TASK DIRECTIONS
From the entries below, transcribe exactly the lines between the line holding "The binder covers" and the line holding "Folding the sequences", inclusive; skip all other lines.

DATA RECORDS: Begin

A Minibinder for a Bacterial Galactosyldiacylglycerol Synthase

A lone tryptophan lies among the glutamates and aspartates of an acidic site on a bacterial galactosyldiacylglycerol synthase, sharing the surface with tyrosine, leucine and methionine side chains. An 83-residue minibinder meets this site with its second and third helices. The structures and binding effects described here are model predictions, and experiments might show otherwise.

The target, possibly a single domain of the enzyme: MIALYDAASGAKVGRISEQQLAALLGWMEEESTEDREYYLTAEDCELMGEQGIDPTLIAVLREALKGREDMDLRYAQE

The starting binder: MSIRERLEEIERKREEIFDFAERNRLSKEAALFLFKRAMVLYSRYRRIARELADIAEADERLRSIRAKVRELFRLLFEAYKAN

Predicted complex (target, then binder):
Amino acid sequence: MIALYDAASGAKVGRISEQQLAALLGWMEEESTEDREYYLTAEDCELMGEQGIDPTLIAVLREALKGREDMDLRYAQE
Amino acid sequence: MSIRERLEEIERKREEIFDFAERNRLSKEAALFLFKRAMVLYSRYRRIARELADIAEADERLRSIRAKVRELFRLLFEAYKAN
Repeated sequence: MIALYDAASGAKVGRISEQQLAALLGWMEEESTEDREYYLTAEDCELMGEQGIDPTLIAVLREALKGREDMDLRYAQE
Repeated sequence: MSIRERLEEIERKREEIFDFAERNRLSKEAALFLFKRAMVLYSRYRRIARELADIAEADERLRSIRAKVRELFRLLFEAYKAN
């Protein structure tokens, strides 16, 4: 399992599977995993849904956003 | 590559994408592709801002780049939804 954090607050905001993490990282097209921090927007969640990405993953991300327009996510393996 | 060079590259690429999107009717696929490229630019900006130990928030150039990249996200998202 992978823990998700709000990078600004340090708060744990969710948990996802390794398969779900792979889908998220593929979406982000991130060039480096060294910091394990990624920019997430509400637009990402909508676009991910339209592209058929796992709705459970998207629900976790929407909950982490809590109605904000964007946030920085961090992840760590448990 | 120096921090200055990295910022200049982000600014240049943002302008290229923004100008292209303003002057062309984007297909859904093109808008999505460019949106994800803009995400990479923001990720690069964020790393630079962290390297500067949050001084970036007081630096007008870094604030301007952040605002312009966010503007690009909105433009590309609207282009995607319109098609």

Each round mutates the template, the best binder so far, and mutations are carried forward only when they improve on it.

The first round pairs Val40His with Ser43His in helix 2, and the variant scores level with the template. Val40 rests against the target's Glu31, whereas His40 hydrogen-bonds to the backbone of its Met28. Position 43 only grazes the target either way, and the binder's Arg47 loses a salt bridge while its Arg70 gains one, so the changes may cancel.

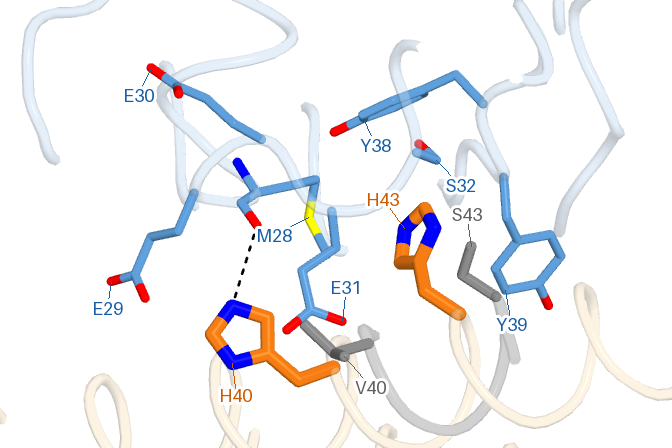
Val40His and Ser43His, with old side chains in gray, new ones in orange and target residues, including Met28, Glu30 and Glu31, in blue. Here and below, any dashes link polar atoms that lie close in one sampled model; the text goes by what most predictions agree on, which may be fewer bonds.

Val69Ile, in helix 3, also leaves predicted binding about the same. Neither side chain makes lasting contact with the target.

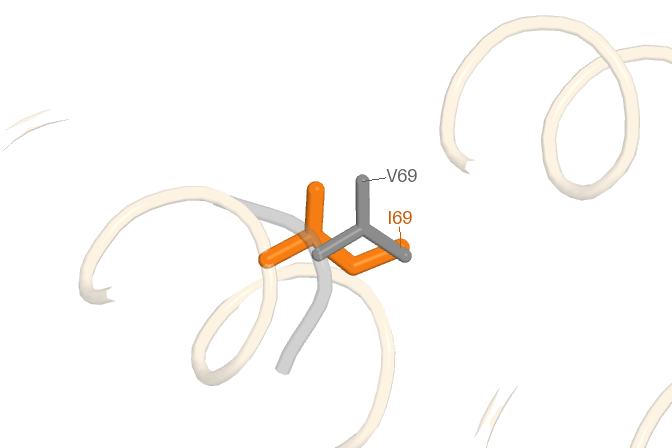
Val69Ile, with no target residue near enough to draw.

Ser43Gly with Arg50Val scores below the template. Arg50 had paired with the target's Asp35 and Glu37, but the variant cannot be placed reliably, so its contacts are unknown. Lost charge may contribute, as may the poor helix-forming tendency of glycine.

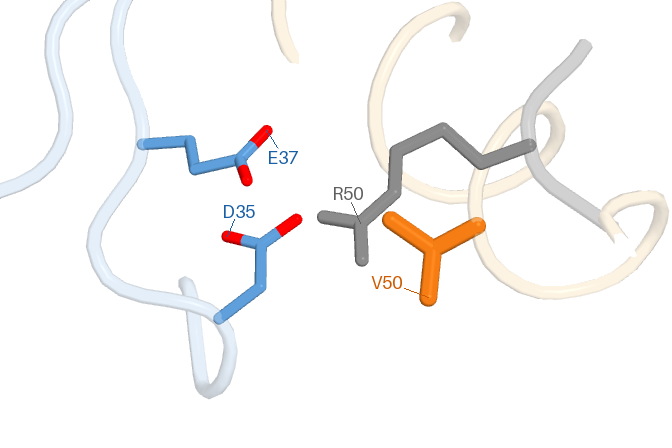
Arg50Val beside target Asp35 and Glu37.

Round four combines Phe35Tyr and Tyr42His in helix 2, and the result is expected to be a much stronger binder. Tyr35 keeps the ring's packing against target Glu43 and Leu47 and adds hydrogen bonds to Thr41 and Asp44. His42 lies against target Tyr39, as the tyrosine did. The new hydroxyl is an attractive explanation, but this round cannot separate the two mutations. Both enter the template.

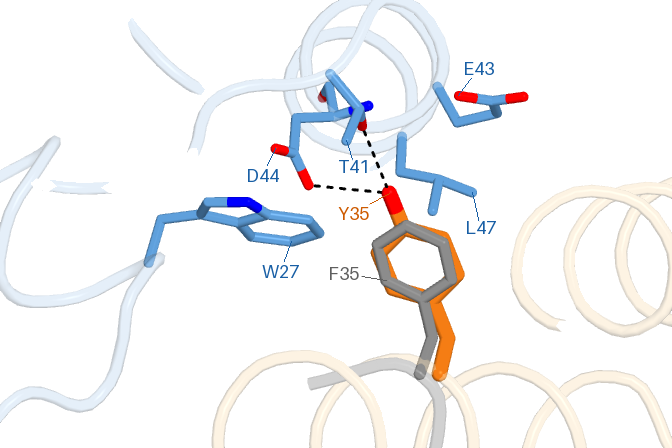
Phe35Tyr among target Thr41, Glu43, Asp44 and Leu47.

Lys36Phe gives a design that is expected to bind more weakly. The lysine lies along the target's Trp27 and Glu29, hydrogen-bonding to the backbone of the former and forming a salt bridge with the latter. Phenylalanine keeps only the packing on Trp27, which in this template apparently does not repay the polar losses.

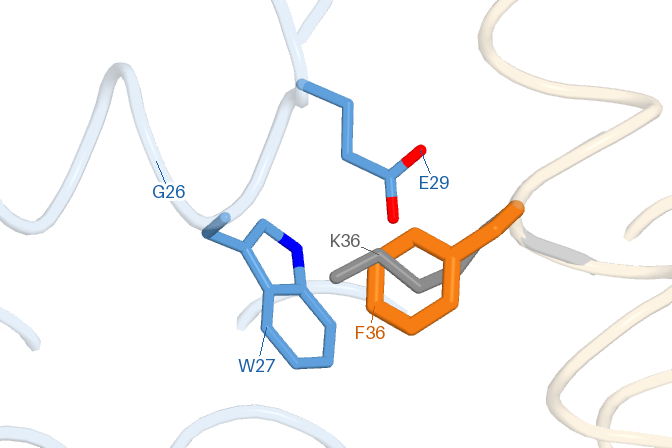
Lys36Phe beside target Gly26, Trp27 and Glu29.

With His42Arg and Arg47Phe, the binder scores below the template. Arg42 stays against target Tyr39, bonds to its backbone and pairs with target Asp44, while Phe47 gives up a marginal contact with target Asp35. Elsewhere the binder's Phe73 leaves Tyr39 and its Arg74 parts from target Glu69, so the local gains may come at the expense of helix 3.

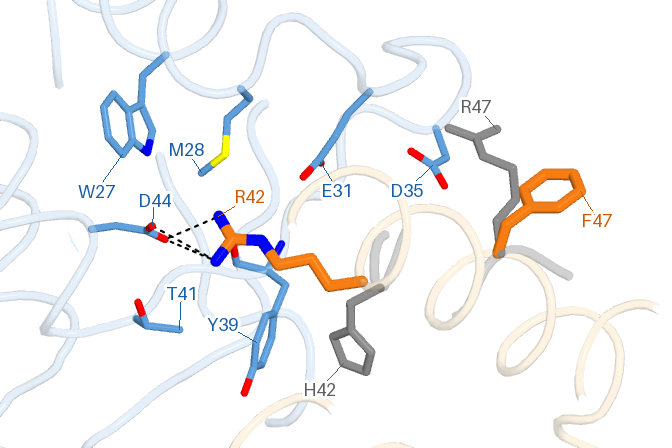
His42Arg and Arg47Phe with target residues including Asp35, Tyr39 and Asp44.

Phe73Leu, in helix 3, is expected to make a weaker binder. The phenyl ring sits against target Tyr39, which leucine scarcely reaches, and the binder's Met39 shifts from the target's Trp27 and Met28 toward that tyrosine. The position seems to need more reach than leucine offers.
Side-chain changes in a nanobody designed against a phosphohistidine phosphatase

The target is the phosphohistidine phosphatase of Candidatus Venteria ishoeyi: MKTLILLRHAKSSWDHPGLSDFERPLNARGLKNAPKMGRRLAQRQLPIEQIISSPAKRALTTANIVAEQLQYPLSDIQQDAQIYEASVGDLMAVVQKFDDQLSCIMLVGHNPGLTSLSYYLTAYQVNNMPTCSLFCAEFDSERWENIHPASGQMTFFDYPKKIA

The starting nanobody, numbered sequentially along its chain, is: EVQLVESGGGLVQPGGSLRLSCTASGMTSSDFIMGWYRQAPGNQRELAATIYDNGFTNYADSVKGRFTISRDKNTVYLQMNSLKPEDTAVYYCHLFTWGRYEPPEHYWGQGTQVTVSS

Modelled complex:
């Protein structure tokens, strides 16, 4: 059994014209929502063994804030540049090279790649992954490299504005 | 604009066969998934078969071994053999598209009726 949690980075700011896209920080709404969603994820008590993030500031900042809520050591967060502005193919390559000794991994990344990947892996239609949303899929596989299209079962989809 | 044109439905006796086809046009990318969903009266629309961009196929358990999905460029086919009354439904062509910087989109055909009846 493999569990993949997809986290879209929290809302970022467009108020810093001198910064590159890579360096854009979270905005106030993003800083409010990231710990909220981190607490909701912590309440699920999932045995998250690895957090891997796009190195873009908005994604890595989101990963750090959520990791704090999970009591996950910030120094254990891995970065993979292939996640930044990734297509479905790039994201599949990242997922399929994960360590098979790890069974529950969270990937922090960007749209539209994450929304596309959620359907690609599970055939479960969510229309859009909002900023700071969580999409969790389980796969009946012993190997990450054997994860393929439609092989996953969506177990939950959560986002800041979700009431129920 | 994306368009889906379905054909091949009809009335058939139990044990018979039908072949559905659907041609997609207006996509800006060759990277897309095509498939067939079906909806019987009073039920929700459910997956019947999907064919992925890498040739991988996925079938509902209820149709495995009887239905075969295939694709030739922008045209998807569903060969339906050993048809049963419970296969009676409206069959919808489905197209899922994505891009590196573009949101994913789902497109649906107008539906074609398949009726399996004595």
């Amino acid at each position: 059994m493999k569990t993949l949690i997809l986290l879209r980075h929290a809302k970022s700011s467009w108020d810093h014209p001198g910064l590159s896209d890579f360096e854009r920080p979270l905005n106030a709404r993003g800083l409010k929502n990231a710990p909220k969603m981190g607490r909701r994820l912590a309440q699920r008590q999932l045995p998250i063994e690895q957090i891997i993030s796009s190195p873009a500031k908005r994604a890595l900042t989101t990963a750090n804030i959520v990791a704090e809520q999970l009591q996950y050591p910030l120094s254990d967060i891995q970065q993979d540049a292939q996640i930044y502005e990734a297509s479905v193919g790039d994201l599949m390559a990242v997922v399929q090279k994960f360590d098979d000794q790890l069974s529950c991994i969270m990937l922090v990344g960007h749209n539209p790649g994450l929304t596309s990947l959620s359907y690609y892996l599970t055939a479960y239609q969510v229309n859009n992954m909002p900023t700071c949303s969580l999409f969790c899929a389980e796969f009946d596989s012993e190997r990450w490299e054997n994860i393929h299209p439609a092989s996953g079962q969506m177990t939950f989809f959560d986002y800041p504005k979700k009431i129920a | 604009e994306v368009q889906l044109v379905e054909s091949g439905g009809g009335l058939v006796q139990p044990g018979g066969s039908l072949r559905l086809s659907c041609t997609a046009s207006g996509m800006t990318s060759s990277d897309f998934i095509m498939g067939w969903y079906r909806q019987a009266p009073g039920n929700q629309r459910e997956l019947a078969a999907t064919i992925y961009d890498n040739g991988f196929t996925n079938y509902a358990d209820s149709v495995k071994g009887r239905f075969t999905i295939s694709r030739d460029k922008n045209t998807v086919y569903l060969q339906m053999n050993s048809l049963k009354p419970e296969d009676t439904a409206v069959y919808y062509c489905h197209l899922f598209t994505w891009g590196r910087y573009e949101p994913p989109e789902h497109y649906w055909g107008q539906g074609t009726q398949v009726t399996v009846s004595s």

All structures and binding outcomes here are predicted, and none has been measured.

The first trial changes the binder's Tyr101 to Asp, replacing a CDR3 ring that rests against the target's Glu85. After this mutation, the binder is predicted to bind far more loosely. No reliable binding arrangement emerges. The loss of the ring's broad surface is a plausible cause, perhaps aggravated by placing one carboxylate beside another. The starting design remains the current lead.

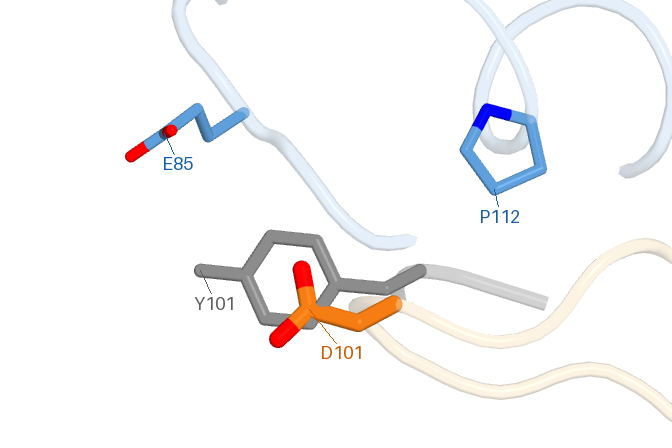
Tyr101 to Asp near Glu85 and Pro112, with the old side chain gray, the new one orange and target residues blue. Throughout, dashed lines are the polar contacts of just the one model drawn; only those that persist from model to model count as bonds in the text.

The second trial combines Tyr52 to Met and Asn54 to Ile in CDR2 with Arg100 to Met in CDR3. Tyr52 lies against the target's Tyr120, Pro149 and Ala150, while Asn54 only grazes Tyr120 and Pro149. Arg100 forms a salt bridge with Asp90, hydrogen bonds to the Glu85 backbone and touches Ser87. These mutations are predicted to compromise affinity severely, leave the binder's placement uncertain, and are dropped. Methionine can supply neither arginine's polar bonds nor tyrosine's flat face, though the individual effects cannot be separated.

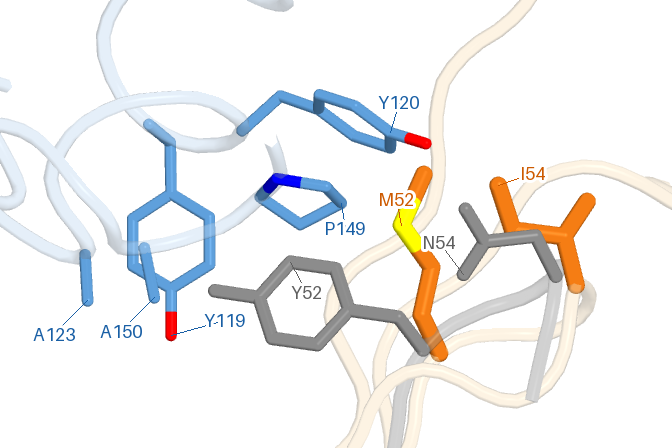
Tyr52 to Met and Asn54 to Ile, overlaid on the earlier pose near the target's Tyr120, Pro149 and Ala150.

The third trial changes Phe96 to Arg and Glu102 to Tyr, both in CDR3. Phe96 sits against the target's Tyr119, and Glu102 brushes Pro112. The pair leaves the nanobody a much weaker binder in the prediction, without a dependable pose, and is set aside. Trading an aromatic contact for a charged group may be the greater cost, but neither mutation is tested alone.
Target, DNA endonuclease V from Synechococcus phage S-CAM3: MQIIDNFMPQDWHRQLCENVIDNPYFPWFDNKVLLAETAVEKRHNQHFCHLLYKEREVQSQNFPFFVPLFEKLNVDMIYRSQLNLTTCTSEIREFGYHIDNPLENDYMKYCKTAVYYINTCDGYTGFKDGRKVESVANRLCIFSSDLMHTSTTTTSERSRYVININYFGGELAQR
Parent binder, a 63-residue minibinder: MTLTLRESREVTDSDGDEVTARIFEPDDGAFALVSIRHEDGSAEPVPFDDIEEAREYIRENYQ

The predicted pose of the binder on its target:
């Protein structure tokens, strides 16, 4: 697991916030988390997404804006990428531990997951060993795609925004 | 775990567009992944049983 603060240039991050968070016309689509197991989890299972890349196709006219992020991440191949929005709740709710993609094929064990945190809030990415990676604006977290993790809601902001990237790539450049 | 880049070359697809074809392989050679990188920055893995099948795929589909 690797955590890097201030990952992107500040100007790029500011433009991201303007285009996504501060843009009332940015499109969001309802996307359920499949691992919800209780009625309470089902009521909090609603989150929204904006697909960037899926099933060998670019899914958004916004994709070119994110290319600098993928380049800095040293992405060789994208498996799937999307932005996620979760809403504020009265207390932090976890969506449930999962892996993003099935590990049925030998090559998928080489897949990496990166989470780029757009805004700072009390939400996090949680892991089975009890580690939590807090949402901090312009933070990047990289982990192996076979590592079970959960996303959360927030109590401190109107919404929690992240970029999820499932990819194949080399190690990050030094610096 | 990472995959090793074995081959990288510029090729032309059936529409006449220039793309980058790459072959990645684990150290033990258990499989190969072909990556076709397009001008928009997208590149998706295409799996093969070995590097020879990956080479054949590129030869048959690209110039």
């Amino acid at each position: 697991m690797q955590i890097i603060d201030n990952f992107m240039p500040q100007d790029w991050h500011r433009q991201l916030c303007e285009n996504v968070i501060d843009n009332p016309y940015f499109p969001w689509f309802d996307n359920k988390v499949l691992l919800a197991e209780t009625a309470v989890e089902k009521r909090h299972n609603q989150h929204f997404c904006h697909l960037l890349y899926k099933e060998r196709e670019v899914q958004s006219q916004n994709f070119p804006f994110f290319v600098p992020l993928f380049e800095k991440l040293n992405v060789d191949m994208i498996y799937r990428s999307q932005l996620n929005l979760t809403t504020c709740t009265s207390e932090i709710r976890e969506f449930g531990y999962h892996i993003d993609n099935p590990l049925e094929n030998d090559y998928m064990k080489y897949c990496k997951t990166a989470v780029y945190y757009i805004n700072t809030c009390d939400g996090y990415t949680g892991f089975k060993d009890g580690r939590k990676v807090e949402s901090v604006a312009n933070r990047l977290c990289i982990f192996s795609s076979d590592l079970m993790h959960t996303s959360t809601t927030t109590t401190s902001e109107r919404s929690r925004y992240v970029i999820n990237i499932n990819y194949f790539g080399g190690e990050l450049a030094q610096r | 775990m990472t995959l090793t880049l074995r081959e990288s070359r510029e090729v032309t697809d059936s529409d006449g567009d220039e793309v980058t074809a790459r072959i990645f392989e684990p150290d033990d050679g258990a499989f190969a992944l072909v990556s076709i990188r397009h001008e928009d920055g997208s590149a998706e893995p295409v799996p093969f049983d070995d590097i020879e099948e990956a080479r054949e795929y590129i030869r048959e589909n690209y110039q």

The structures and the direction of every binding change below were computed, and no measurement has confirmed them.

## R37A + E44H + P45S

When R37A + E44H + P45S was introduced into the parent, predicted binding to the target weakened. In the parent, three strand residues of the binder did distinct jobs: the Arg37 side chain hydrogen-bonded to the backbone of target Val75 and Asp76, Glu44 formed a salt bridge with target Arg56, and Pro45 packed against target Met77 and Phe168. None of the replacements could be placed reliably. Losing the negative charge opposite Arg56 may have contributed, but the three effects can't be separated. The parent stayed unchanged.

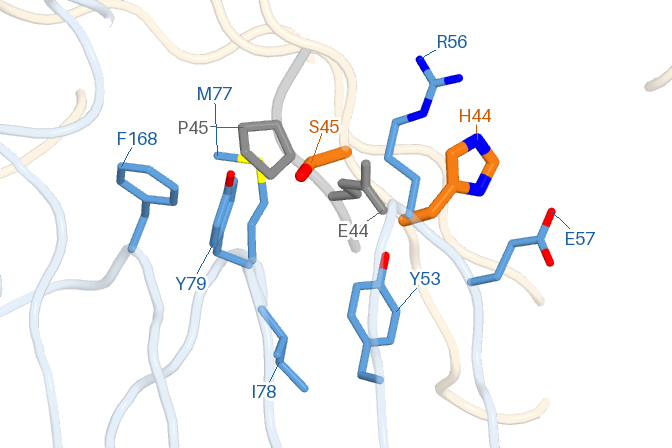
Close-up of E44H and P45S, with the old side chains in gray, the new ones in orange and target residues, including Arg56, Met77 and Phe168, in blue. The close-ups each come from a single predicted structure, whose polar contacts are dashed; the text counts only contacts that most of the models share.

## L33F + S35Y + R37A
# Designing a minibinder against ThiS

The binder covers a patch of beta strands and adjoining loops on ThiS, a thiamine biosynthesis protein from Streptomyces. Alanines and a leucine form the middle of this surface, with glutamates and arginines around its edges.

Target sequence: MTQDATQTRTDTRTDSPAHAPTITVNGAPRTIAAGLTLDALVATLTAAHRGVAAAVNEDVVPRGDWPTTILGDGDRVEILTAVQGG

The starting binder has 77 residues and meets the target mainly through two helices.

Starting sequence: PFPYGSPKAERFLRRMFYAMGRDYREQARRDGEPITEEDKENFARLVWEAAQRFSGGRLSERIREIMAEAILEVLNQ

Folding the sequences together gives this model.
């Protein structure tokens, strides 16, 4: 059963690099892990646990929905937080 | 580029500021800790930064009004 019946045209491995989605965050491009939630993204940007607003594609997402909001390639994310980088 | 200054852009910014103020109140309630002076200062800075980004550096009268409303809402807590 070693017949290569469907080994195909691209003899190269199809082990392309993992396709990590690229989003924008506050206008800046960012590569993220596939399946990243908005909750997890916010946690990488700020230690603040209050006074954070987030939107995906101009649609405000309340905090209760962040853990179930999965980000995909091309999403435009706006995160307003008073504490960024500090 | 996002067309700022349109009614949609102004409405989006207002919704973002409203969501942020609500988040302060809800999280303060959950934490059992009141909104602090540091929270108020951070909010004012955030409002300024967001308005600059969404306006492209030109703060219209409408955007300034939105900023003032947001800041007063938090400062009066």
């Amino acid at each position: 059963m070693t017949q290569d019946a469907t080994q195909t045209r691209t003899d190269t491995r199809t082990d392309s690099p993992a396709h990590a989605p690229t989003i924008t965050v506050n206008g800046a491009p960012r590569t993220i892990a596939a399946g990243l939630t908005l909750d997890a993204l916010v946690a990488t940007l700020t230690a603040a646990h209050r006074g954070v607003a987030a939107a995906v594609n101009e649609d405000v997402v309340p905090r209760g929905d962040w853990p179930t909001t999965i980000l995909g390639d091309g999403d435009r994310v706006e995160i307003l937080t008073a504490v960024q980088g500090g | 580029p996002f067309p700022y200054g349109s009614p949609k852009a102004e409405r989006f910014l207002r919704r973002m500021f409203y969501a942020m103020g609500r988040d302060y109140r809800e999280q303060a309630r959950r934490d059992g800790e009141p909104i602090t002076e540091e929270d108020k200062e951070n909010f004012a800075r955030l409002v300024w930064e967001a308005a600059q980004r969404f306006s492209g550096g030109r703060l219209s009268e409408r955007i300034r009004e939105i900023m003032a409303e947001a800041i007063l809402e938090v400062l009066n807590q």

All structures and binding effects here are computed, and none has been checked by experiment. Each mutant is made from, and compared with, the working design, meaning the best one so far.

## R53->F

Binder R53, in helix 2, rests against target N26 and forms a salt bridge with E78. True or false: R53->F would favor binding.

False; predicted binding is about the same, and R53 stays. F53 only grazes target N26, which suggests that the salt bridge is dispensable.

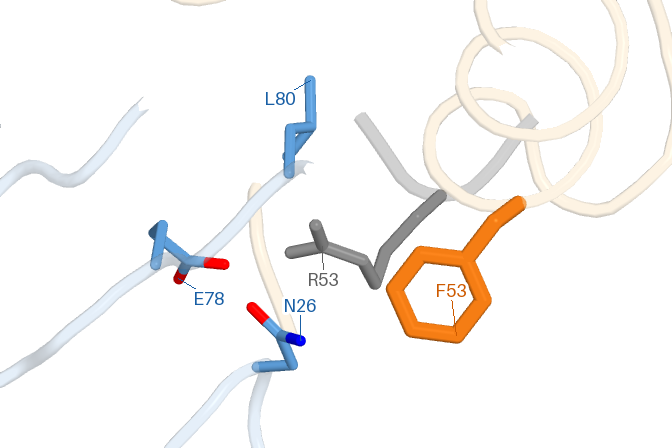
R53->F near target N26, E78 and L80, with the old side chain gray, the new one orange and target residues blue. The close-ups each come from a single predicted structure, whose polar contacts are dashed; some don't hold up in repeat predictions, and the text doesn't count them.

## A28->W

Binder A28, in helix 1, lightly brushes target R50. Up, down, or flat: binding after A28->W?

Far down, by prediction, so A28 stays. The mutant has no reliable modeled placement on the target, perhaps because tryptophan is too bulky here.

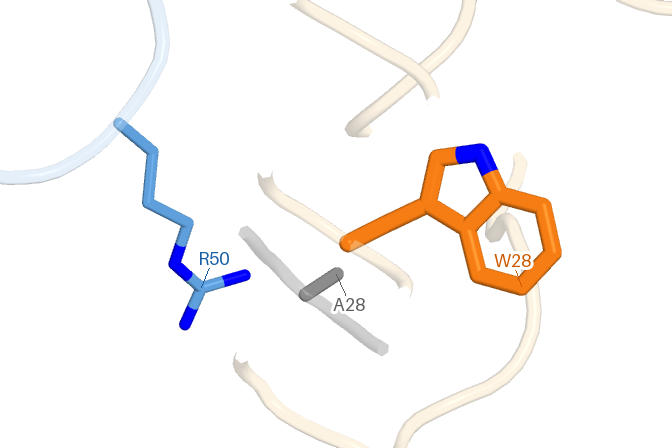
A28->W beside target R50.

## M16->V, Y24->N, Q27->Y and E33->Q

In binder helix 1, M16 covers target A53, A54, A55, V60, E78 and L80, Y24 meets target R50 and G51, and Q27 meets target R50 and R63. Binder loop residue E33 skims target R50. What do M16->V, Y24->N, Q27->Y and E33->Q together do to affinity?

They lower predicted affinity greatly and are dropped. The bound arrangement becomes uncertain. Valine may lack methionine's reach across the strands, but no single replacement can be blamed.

DATA RECORDS: End

ANSWER FOR THE TASK
The binder covers a patch of beta strands and adjoining loops on ThiS, a thiamine biosynthesis protein from Streptomyces. Alanines and a leucine form the middle of this surface, with glutamates and arginines around its edges.

Target sequence: MTQDATQTRTDTRTDSPAHAPTITVNGAPRTIAAGLTLDALVATLTAAHRGVAAAVNEDVVPRGDWPTTILGDGDRVEILTAVQGG

The starting binder has 77 residues and meets the target mainly through two helices.

Starting sequence: PFPYGSPKAERFLRRMFYAMGRDYREQARRDGEPITEEDKENFARLVWEAAQRFSGGRLSERIREIMAEAILEVLNQ

Folding the sequences together gives this model.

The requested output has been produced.